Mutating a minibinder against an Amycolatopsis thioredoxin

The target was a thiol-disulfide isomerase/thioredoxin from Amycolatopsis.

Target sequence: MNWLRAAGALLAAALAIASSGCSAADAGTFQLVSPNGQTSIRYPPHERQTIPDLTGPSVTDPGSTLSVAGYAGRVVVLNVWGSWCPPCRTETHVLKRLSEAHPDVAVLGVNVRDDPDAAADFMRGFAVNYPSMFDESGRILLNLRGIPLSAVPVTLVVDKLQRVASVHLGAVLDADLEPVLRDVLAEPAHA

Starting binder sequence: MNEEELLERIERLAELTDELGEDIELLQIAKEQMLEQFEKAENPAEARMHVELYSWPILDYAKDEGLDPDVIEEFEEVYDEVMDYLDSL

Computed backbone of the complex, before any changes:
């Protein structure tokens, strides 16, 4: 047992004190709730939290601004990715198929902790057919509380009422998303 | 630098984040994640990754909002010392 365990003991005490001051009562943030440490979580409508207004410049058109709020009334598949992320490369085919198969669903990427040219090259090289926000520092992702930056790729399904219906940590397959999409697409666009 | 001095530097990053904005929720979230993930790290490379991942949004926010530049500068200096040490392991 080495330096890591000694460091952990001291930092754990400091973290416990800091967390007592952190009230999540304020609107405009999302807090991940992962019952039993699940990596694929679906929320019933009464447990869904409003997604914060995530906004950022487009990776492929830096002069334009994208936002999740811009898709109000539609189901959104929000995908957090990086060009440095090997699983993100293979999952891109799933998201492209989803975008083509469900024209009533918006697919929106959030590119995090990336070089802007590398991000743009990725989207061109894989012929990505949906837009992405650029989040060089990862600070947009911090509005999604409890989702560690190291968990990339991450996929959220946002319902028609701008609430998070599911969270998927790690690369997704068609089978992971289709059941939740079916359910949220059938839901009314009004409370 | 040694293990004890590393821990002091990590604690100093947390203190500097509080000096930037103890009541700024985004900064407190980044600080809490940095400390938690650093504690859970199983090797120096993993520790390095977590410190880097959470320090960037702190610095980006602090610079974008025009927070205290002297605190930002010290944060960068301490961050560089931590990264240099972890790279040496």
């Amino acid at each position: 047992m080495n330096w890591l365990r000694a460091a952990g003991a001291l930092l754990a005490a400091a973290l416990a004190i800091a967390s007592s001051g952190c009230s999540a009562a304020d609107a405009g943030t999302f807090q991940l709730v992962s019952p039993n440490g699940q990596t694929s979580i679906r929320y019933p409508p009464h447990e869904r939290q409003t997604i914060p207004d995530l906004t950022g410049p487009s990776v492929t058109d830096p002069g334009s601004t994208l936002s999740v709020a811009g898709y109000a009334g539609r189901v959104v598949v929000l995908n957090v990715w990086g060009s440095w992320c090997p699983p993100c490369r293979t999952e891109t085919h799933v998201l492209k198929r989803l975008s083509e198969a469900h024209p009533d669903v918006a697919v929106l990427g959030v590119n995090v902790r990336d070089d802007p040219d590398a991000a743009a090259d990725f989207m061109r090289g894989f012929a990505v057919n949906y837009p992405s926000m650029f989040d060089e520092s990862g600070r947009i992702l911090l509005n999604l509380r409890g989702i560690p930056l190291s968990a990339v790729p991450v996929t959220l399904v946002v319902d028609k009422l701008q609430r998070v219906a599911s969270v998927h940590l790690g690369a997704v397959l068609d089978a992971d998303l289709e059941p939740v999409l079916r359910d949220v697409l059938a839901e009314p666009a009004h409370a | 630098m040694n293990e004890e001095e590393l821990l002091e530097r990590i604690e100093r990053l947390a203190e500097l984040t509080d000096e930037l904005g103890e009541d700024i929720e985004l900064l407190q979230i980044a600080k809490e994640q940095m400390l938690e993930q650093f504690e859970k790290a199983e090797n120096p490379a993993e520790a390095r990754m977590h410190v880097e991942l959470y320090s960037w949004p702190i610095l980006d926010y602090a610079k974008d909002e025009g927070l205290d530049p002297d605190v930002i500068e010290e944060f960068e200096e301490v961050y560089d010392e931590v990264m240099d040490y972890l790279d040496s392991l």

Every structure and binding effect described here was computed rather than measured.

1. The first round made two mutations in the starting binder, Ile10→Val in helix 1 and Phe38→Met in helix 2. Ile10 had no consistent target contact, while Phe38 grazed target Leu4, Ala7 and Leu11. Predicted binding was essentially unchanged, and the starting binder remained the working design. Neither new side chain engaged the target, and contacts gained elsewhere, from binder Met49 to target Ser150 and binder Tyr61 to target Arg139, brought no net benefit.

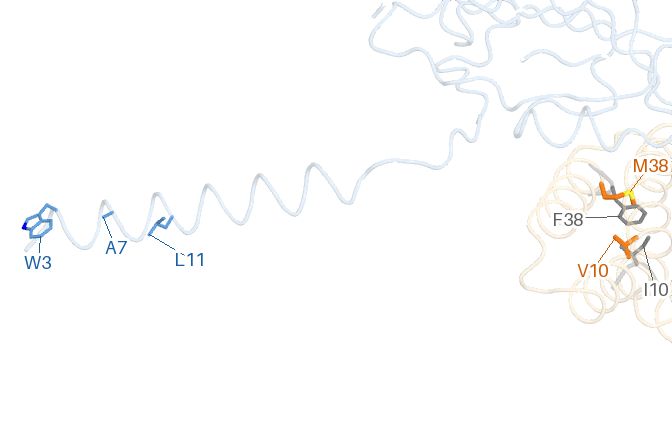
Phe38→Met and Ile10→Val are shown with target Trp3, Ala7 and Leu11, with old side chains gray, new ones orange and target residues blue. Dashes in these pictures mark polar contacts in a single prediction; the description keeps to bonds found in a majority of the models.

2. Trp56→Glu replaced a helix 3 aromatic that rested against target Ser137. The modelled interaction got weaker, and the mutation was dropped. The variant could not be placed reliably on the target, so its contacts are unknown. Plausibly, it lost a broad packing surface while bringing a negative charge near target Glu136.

◆ ◆ ◆ ◆ ◆

▸ Work instructions:
Set down each line of the material verbatim, from the first line through the line that contains "The target was".

▸ Expected answer:
Mutating a minibinder against an Amycolatopsis thioredoxin

The target was a thiol-disulfide isomerase/thioredoxin from Amycolatopsis.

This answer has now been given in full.